Substitute the values of ${{\mu }_{i}}$, ${{\mu }_{r}}$ and i = $\left( {{90}^{\circ }}-i \right)$ in equation (ii).
$\Rightarrow {{n}_{1}}\sin \left( {{90}^{\circ }}-i \right)=1.\sin \theta $
$\Rightarrow {{n}_{1}}\cos i=\sin \theta $
$\Rightarrow \cos i=\dfrac{\sin \theta }{{{n}_{1}}}$
$\Rightarrow {{\cos }^{2}}i=\dfrac{{{\sin }^{2}}\theta }{n_{1}^{2}}$ …. (iii).
We know that ${{\sin }^{2}}i+{{\cos }^{2}}i=1$.
$\Rightarrow {{\cos }^{2}}i=1-{{\sin }^{2}}i$
Substitute this value in equation (iii).
$\Rightarrow 1-{{\sin }^{2}}i=\dfrac{{{\sin }^{2}}\theta }{n_{1}^{2}}$
$\Rightarrow {{\sin }^{2}}i=1-\dfrac{{{\sin }^{2}}\theta }{n_{1}^{2}}$
We know that ${{\sin }^{2}}i$ > $\dfrac{n_{2}^{2}}{n_{1}^{2}}$.
$\Rightarrow 1-\dfrac{{{\sin }^{2}}\theta }{n_{1}^{2}}$ > $\dfrac{n_{2}^{2}}{n_{1}^{2}}$.

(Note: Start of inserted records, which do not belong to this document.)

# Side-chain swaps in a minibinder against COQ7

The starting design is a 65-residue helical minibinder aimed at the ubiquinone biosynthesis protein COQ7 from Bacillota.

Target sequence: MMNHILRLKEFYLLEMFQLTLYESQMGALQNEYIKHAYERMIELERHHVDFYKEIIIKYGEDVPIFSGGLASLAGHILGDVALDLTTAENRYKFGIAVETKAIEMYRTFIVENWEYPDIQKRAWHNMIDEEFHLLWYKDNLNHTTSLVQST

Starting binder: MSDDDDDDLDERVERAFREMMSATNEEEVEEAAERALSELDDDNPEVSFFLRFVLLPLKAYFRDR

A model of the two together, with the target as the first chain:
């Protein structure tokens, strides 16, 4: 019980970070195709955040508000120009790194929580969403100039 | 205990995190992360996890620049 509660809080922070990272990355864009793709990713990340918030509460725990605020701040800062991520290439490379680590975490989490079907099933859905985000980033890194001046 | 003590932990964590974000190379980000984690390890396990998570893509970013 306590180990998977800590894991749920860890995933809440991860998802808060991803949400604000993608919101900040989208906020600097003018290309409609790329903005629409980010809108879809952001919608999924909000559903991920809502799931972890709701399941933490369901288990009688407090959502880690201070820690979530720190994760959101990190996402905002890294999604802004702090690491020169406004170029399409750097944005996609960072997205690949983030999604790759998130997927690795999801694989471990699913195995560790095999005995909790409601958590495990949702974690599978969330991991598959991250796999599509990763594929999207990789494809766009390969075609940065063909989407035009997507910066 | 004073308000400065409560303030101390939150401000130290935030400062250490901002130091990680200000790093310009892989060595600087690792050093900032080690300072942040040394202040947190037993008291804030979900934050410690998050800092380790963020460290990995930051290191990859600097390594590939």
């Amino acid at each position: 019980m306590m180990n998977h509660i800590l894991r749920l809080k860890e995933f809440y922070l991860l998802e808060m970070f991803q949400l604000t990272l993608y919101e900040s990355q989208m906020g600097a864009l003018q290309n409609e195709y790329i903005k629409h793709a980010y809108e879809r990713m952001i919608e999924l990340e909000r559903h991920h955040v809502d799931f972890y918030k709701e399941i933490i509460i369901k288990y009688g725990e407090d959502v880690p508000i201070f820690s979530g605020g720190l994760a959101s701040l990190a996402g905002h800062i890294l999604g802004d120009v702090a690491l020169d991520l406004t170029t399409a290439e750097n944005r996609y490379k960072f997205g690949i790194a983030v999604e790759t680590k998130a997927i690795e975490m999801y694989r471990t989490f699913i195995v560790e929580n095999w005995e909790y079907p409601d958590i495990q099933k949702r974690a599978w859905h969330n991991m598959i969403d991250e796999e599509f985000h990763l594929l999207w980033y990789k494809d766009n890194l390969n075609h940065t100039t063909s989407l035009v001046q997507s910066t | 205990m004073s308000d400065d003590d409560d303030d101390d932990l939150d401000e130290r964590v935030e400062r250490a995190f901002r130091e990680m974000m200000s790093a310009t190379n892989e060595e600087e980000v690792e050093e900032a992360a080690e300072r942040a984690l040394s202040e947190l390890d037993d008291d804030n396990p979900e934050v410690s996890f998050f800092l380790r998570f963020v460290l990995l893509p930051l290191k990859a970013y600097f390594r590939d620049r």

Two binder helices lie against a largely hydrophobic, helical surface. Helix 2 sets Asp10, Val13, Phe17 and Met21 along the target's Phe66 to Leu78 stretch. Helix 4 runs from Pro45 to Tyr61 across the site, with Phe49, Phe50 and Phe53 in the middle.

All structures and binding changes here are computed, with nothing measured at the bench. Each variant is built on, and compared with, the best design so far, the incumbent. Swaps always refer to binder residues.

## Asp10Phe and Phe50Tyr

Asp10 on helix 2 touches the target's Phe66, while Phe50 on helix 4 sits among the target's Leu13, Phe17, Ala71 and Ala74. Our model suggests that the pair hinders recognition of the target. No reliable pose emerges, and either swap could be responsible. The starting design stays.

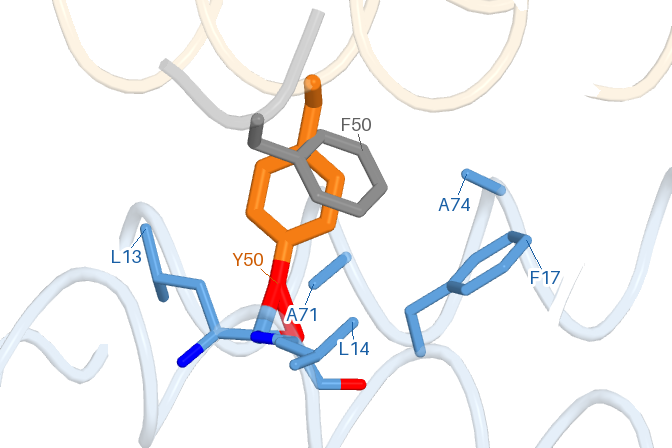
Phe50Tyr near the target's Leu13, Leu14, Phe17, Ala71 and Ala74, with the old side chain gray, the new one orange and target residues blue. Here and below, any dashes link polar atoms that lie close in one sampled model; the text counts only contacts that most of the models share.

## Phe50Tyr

$\Rightarrow \dfrac{n_{1}^{2}-{{\sin }^{2}}\theta }{n_{1}^{2}}$ > $\dfrac{n_{2}^{2}}{n_{1}^{2}}$.
$\Rightarrow n_{1}^{2}-{{\sin }^{2}}\theta $ > $n_{2}^{2}$.
$\Rightarrow {{\sin }^{2}}\theta $ < $n_{1}^{2}-n_{2}^{2}$.
Since refractive indices are always positive and ${{n}_{1}}$ > ${{n}_{2}}$, we can write that
$\sin \theta $ > $n_{1}^{2}-n_{2}^{2}$.
Hence, the correct option is A.

Note: Note the ray of light will suffer total internal reflection at the interface of two mediums only when it passes from a denser medium into a rarer medium.
If the light ray is passing from a rarer medium into denser, it will always refract and bend towards the normal.